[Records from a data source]
————————
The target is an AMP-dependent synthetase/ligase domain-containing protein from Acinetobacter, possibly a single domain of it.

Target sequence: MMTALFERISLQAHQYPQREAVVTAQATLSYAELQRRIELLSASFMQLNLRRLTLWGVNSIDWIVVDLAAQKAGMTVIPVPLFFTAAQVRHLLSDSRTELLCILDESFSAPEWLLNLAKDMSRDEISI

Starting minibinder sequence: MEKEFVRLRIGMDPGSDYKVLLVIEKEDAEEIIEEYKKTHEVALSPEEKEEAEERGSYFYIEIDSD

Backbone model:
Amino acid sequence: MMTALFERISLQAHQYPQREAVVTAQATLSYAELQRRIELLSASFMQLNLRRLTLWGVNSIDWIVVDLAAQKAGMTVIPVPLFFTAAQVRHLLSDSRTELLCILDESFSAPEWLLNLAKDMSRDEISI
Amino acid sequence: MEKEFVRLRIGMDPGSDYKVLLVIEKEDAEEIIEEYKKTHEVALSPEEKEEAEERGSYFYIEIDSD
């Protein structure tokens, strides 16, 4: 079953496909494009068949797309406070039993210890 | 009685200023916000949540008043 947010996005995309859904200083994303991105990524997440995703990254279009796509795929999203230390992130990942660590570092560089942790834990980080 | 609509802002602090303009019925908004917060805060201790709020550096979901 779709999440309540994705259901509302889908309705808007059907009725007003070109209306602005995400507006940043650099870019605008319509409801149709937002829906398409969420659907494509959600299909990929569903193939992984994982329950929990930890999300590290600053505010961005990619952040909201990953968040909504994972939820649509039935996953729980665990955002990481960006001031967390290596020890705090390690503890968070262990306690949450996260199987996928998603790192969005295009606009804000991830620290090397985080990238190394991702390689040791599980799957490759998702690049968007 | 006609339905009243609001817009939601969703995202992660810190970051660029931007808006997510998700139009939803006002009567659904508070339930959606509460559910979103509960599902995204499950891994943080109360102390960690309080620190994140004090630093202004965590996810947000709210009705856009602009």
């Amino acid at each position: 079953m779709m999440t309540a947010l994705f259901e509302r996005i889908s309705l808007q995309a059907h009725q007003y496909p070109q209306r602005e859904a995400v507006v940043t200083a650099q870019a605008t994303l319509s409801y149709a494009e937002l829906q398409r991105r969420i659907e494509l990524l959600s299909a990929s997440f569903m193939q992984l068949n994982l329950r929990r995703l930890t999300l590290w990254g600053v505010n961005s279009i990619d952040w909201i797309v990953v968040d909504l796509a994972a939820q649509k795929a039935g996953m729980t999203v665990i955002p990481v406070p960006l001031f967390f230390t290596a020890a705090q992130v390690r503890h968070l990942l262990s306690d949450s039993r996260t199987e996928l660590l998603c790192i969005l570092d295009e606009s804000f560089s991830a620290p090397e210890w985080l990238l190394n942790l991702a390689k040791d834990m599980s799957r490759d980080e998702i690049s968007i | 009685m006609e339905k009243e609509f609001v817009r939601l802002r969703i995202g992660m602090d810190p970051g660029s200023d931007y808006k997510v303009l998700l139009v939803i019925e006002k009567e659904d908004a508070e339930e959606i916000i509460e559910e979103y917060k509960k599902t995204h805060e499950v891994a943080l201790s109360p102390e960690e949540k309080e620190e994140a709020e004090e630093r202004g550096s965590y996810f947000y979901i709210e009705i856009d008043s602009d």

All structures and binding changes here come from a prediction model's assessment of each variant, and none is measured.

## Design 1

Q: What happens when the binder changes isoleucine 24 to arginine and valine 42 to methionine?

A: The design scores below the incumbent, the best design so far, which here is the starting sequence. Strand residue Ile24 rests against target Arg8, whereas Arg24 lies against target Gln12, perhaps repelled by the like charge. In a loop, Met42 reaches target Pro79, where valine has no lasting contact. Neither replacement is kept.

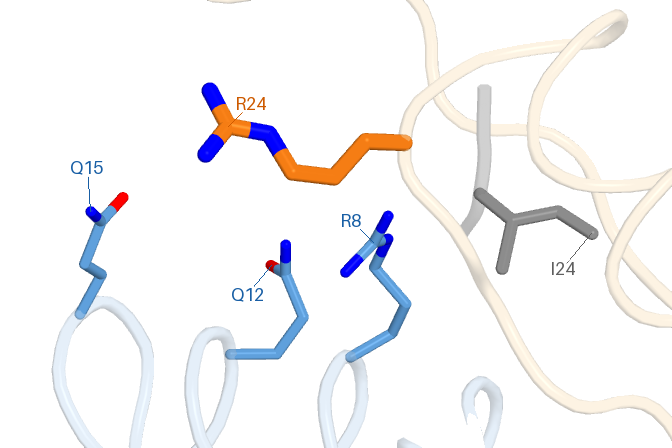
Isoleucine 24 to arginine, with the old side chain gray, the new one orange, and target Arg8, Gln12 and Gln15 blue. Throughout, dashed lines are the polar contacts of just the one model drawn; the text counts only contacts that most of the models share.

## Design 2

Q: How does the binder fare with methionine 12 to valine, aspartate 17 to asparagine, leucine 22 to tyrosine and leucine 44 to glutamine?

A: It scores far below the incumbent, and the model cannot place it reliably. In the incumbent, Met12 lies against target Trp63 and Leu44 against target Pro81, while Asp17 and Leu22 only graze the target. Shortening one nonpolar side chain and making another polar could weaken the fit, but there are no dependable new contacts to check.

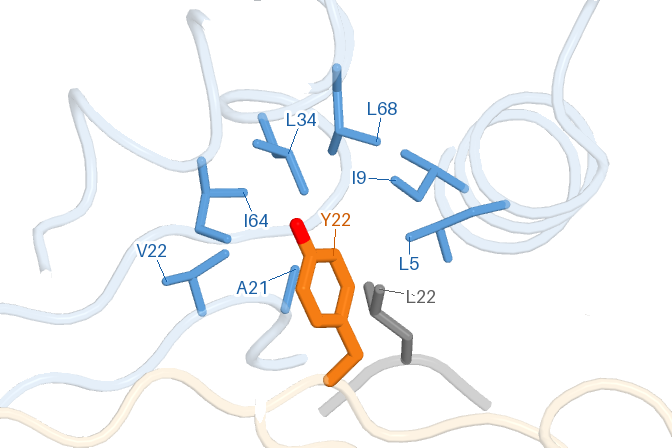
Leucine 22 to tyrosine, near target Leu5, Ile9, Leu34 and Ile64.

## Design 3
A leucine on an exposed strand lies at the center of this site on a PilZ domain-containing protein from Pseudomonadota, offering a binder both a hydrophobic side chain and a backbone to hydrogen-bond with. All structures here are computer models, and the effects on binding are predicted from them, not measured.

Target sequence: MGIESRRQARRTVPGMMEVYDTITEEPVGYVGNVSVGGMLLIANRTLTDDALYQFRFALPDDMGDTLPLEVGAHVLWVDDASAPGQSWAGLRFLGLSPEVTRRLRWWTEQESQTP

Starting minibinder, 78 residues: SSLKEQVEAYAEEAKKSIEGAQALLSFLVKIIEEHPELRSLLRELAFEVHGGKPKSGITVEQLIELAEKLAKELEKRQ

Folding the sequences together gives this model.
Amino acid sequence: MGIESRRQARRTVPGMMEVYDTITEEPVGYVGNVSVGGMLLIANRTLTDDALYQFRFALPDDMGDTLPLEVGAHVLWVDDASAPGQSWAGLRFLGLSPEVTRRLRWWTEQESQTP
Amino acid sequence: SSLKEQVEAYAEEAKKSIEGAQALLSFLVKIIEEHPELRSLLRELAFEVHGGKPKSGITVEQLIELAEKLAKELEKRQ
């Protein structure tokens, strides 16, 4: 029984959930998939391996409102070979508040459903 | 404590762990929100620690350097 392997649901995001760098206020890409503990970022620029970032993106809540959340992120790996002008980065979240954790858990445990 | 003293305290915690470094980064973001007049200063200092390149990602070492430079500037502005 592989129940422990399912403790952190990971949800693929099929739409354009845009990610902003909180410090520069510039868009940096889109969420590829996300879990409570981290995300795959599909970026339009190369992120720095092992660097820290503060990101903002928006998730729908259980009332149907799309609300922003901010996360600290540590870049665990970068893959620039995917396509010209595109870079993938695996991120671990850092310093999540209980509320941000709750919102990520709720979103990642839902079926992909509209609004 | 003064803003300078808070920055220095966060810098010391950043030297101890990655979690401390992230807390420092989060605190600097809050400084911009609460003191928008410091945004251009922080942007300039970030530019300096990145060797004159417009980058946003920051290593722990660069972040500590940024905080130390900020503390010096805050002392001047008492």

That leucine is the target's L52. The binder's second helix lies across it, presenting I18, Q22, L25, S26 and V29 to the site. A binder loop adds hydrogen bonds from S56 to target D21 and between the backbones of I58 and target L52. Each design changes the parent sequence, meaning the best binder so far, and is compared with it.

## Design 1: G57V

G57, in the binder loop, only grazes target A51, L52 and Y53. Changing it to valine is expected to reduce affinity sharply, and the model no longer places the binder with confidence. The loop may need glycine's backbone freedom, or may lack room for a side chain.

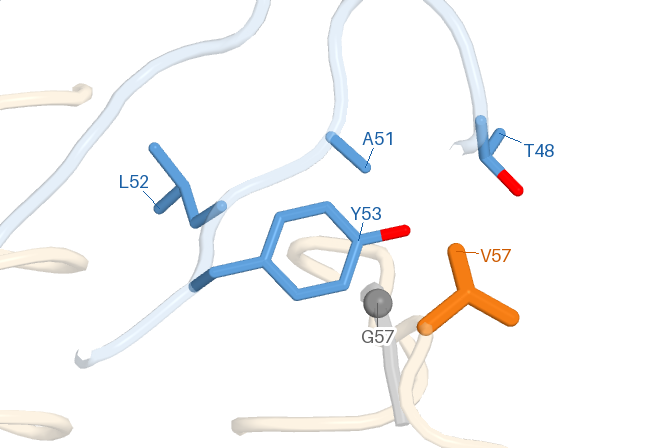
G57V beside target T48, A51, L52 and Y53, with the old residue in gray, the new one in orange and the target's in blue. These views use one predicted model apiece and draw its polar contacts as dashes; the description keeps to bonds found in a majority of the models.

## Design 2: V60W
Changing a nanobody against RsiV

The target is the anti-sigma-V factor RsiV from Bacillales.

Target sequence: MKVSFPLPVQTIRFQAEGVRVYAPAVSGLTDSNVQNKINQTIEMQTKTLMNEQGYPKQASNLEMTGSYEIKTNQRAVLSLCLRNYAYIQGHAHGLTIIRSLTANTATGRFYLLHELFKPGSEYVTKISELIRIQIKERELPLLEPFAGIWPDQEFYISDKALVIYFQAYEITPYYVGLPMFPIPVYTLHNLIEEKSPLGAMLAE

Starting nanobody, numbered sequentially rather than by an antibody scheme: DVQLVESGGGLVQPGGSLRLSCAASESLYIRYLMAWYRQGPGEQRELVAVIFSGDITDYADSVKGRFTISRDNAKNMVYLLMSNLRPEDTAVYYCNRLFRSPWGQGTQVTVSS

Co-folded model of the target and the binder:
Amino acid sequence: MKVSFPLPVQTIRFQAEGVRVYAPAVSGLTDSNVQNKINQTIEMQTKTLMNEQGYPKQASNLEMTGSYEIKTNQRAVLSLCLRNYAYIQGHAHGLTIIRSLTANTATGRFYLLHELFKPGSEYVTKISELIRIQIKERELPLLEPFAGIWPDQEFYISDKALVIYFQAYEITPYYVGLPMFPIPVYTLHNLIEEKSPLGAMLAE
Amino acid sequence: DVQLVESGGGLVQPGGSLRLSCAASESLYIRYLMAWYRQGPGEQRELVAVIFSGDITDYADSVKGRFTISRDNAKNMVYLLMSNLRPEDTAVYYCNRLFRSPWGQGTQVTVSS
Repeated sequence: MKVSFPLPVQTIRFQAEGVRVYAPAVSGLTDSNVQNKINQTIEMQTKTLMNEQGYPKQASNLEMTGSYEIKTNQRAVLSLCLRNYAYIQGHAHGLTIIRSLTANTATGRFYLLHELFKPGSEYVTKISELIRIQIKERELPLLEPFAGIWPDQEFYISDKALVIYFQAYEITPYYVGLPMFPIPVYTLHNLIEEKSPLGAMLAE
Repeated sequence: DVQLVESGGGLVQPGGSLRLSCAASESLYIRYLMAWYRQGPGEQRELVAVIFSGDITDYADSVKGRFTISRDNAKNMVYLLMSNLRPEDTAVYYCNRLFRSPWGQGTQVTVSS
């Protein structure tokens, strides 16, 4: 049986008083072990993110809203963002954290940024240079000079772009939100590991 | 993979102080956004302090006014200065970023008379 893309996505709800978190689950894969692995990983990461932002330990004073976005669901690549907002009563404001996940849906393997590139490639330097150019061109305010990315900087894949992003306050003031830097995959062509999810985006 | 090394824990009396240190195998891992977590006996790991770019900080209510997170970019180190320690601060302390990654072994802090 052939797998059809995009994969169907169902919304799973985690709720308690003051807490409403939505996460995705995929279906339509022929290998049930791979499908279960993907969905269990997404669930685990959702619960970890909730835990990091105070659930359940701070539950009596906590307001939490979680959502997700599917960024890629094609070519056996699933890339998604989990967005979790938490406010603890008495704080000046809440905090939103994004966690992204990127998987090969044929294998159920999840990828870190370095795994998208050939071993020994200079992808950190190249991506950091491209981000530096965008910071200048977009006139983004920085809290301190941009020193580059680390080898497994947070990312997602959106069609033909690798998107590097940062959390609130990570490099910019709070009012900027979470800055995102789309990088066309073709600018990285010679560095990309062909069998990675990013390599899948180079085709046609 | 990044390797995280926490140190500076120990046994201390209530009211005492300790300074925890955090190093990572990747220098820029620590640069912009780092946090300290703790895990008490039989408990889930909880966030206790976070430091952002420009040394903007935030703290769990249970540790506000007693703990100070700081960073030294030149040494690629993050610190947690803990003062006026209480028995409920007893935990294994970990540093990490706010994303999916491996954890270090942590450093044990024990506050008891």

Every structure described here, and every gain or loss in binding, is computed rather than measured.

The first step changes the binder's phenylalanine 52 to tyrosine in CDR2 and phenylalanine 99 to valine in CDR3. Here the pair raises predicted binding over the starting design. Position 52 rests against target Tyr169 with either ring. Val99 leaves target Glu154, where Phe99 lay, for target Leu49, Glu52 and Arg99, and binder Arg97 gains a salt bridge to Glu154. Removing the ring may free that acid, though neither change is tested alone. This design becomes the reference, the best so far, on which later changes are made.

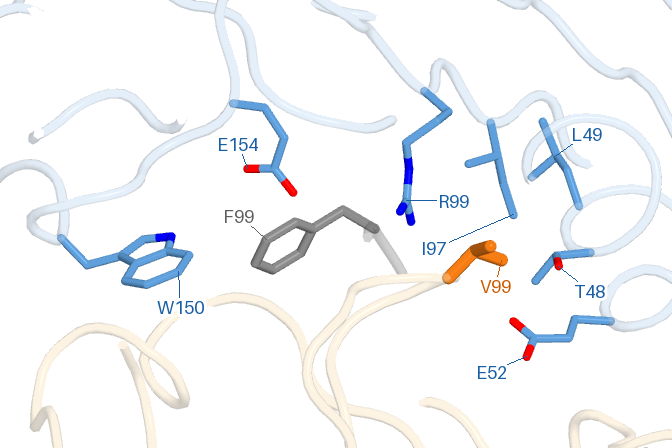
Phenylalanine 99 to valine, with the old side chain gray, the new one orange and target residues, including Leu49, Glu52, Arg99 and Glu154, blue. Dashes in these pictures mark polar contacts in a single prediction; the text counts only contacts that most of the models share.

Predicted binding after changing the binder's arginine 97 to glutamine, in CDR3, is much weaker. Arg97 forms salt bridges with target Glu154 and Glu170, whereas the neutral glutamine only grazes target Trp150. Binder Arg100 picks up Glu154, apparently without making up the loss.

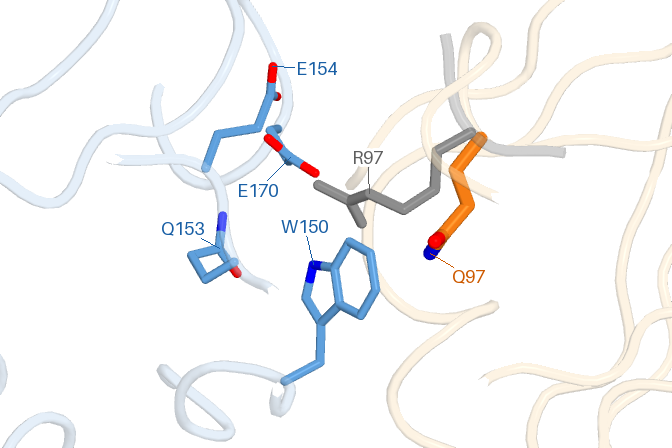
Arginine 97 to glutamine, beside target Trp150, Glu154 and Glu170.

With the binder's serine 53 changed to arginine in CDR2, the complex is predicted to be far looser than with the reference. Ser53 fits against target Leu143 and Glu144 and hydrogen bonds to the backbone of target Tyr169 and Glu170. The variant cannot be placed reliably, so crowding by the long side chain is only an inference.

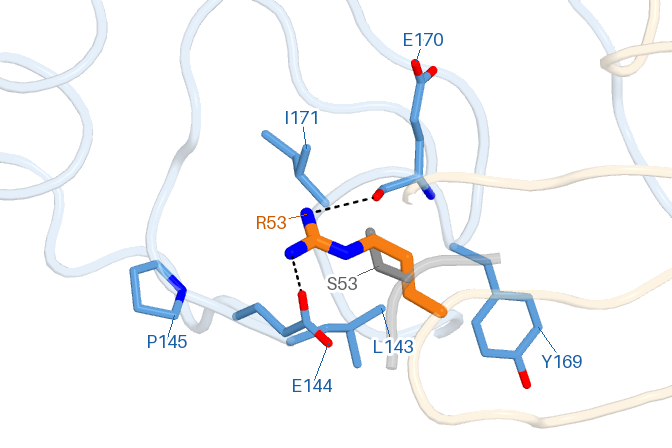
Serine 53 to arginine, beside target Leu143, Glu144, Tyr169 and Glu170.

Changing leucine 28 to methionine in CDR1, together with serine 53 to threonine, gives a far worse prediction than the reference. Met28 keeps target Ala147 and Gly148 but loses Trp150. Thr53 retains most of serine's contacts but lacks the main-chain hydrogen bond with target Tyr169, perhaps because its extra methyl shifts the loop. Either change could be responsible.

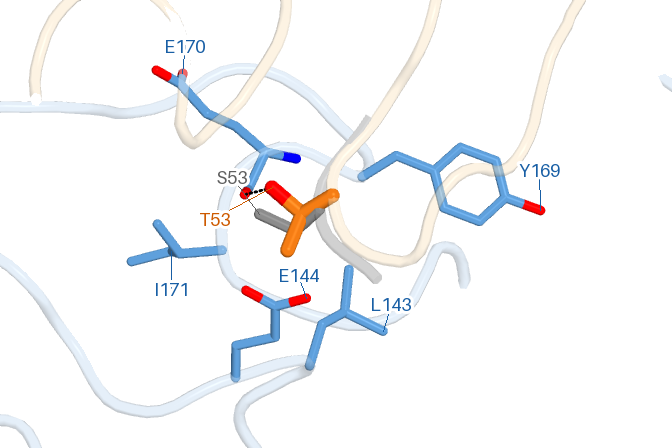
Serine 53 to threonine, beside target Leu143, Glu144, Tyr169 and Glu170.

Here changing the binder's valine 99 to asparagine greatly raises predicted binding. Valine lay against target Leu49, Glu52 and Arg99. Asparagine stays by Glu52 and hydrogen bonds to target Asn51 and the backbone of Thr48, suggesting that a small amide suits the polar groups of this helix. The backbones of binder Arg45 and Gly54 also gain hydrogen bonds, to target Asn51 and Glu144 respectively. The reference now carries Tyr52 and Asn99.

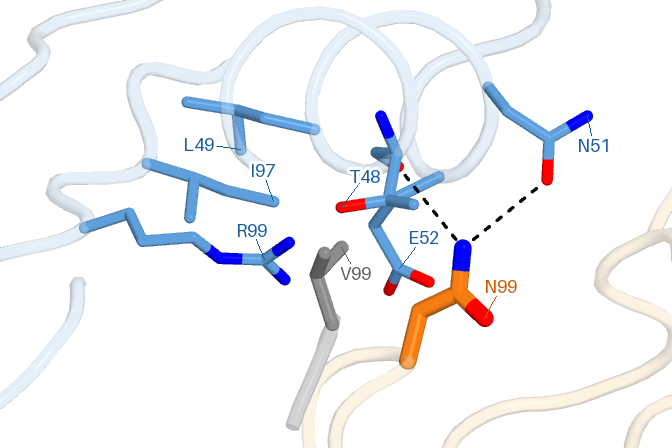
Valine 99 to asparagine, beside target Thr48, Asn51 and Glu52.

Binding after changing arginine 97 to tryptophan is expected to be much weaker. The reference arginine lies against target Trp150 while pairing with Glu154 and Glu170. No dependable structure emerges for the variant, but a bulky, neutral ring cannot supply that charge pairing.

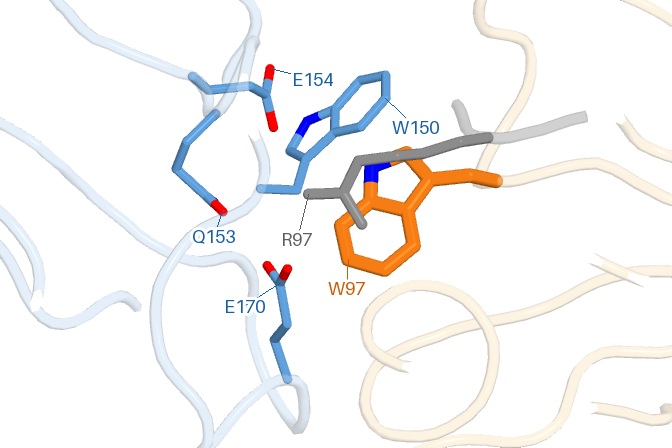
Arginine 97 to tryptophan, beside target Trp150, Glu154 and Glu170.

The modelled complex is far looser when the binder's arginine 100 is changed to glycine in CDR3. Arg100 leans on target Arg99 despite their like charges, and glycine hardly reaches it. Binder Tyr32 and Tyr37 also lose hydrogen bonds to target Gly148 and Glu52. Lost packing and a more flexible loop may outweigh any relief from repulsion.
————————
Above are the records. Identify each line that contains the word "loss".

## ANSWER TO THE EXERCISE
Every structure described here, and every gain or loss in binding, is computed rather than measured.
Predicted binding after changing the binder's arginine 97 to glutamine, in CDR3, is much weaker. Arg97 forms salt bridges with target Glu154 and Glu170, whereas the neutral glutamine only grazes target Trp150. Binder Arg100 picks up Glu154, apparently without making up the loss.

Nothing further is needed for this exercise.